What is needed:
Find "## p.Asp105Trp and p.Val109Arg" below and begin at its line; stop after the line with "## p.Val57Pro". Output those lines exactly, without pictures.

Stored items from a collection
####
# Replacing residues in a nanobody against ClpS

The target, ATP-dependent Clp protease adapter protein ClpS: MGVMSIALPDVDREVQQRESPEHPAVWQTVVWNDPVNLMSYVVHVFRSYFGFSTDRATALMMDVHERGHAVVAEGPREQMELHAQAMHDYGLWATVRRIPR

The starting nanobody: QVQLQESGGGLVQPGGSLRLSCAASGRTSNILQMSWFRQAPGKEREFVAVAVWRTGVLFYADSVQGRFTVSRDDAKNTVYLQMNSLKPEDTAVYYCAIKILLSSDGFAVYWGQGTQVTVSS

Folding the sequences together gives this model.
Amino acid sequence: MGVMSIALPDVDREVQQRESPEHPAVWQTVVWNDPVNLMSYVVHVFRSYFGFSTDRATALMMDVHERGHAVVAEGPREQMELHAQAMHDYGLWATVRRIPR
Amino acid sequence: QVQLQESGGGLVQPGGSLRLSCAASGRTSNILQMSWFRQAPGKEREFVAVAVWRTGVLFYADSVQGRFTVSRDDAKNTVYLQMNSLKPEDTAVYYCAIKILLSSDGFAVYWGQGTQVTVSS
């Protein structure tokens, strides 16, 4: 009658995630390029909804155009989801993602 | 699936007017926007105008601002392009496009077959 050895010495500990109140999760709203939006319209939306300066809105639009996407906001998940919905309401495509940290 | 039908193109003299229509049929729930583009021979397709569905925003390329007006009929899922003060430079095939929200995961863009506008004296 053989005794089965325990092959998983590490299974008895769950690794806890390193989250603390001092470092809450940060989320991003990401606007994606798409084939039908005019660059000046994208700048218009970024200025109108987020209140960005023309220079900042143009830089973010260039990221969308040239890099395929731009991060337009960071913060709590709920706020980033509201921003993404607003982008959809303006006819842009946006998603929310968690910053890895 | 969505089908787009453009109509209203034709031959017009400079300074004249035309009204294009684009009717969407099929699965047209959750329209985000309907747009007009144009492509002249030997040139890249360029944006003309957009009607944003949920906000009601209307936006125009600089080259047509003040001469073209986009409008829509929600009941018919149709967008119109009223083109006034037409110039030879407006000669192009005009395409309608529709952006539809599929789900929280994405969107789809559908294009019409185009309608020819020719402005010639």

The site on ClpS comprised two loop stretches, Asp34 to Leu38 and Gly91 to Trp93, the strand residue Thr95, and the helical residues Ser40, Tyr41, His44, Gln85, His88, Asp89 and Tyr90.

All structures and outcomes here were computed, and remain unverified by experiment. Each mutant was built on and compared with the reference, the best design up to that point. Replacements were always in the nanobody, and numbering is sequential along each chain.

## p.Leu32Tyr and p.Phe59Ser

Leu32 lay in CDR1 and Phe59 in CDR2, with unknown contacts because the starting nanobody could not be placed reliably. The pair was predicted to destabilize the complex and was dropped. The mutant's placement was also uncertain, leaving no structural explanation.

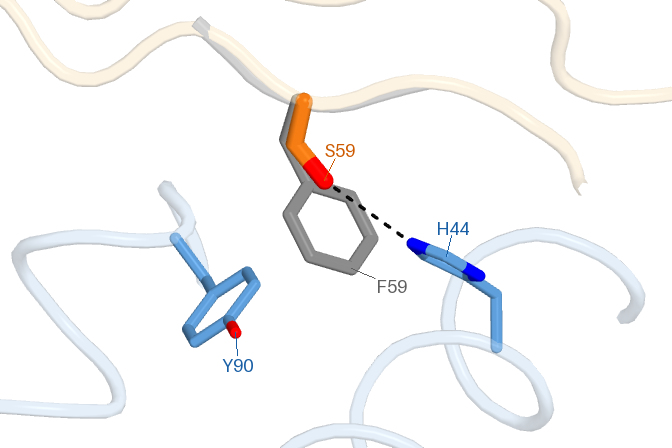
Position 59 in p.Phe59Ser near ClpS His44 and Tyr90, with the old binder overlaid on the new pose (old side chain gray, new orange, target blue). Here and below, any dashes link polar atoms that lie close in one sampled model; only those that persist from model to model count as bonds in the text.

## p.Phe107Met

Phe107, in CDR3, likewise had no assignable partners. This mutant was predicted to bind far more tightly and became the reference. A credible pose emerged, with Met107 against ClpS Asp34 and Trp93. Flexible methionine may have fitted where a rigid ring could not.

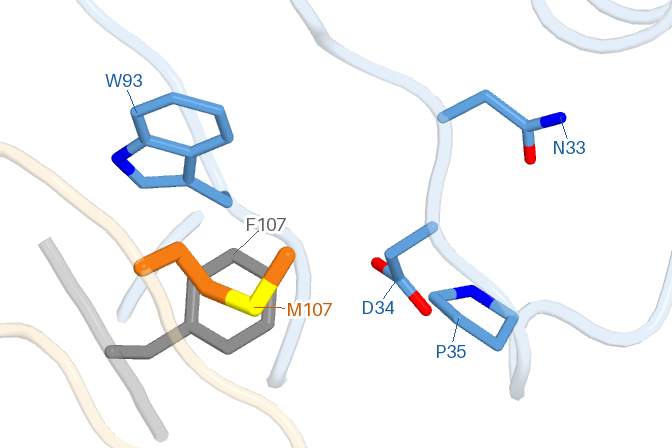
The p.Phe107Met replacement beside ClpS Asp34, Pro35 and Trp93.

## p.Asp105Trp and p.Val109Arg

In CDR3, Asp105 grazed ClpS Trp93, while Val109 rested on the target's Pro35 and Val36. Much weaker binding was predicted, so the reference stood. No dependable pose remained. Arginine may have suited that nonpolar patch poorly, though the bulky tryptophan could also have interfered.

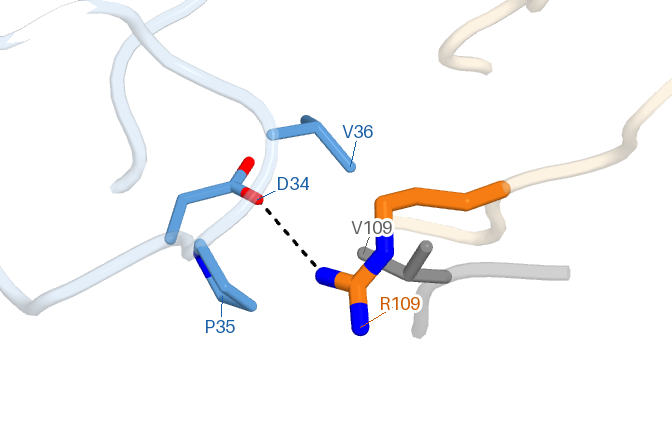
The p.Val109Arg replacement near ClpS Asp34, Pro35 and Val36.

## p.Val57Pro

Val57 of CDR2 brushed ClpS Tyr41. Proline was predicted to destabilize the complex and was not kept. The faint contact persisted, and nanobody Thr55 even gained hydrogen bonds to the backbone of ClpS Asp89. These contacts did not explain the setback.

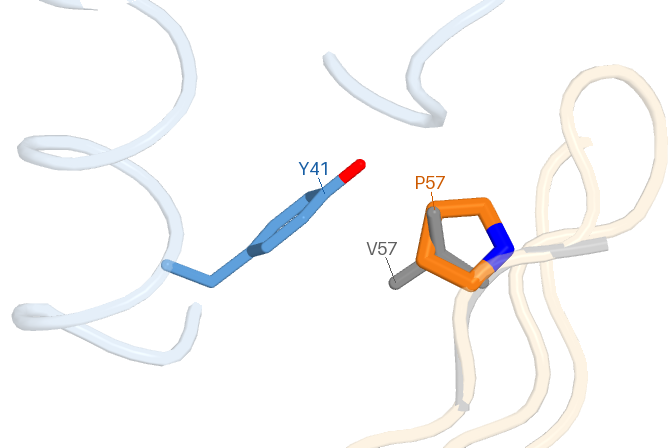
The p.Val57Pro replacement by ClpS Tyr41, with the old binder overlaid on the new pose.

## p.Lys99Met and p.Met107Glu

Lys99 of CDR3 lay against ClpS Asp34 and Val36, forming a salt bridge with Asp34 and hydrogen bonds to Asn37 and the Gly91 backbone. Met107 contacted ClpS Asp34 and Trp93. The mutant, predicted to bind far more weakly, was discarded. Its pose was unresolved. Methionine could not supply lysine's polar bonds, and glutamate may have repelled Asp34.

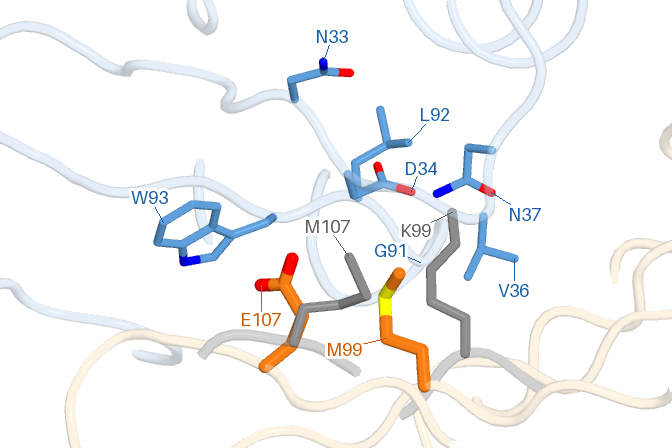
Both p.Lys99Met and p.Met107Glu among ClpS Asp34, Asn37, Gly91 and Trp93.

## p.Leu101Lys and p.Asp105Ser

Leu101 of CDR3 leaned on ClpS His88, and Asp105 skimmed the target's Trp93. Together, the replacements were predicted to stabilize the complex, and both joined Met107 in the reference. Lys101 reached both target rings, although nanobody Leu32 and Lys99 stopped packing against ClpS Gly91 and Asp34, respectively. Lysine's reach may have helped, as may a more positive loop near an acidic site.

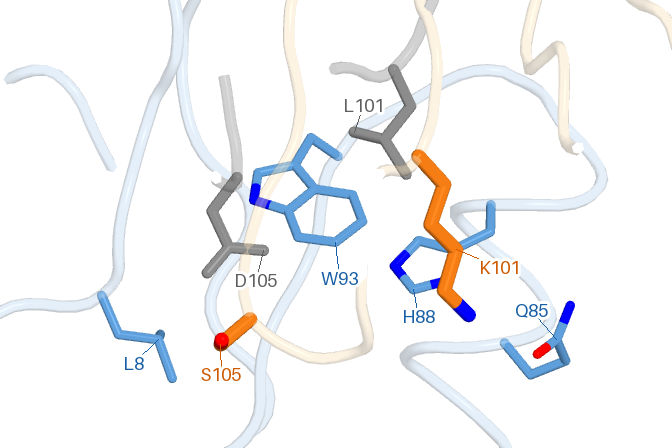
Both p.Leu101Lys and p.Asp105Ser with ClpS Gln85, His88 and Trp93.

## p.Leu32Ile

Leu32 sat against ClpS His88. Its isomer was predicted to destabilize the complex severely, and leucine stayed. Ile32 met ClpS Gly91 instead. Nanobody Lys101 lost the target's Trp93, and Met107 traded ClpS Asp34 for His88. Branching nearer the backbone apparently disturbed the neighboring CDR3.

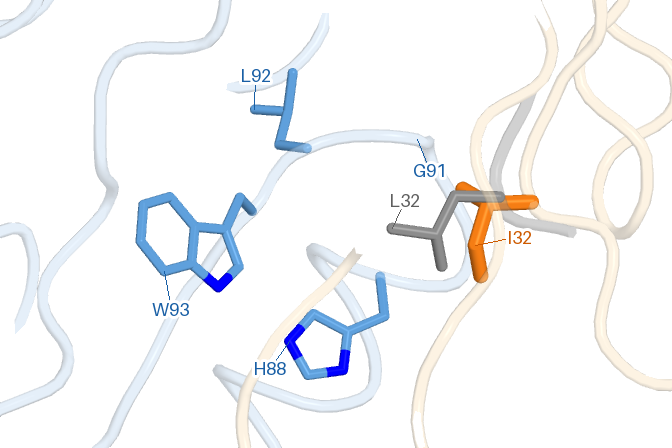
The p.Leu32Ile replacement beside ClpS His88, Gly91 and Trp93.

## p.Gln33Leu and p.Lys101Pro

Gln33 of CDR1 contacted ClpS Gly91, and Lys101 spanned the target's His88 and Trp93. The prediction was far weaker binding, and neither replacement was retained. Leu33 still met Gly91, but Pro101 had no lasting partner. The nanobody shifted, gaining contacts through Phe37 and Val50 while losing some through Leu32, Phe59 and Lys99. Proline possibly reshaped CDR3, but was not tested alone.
####
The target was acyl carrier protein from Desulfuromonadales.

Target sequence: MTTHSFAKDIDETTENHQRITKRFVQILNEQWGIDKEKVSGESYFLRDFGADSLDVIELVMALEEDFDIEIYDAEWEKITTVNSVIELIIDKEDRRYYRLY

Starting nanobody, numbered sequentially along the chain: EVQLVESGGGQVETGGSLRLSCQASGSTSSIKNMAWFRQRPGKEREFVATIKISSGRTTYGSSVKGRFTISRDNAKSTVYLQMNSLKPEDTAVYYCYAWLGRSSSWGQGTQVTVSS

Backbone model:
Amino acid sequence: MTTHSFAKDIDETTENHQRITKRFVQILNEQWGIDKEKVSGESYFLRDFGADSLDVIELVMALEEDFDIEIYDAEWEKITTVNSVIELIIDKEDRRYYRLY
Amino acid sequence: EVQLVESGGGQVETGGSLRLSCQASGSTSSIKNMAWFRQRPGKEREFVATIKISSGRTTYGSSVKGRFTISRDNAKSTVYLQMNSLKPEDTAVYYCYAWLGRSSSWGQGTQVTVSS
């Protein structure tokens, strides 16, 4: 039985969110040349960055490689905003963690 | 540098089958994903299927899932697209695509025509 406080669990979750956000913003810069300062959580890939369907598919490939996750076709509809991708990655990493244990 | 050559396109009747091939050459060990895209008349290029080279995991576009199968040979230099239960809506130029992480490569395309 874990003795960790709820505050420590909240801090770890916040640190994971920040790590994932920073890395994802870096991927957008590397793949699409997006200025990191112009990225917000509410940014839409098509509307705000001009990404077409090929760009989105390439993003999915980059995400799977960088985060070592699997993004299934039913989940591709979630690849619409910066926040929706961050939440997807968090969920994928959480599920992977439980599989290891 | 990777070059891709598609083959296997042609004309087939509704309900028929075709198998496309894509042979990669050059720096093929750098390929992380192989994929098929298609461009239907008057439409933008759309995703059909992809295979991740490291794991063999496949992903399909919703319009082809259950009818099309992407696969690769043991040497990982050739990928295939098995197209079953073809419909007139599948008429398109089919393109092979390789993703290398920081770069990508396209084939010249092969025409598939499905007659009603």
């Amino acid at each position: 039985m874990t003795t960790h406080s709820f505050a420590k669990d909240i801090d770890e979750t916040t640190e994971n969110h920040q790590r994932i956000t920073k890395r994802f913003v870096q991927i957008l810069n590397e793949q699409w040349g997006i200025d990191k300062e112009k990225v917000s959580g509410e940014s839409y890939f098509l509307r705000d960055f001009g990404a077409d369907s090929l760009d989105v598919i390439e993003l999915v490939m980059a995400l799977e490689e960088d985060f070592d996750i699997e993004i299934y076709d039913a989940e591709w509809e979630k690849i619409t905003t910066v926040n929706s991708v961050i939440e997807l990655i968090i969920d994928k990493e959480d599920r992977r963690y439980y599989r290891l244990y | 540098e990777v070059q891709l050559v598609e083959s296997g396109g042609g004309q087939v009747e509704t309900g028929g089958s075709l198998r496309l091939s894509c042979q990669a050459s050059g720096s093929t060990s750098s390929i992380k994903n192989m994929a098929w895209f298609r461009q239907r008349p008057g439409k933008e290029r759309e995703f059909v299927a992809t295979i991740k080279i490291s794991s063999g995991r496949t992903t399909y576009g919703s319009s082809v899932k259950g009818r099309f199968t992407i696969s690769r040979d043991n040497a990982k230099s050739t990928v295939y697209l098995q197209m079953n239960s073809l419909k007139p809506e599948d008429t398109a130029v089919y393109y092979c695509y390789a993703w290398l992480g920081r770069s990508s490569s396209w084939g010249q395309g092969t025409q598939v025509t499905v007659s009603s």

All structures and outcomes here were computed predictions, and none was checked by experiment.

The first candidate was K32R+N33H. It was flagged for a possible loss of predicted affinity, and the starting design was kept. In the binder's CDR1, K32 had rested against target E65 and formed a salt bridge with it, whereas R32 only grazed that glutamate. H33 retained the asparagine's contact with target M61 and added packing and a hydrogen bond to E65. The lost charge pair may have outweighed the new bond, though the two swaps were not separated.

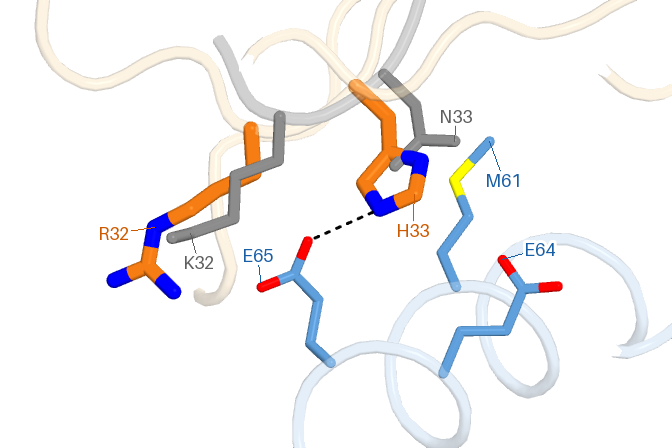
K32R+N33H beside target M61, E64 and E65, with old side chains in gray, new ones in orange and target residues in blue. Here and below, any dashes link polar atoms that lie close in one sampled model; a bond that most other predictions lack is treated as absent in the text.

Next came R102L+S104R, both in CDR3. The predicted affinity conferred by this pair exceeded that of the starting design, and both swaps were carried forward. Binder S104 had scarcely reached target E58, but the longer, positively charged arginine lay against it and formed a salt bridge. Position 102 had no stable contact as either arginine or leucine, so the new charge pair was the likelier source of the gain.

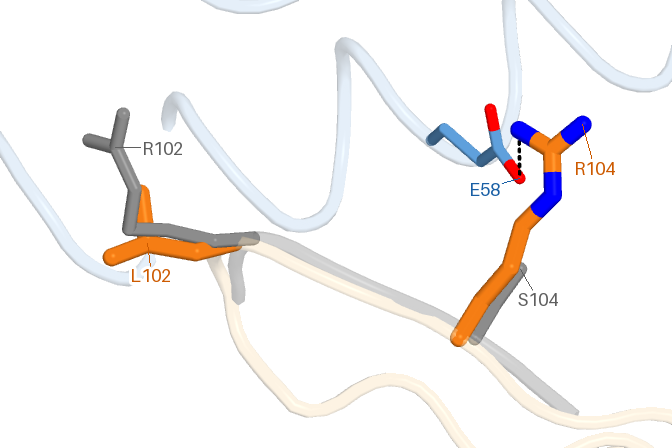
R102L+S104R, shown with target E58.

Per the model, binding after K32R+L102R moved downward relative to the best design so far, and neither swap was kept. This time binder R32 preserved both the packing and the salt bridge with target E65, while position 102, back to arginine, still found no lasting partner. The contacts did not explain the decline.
####
Task output:
## p.Asp105Trp and p.Val109Arg

In CDR3, Asp105 grazed ClpS Trp93, while Val109 rested on the target's Pro35 and Val36. Much weaker binding was predicted, so the reference stood. No dependable pose remained. Arginine may have suited that nonpolar patch poorly, though the bulky tryptophan could also have interfered.

The p.Val109Arg replacement near ClpS Asp34, Pro35 and Val36.

## p.Val57Pro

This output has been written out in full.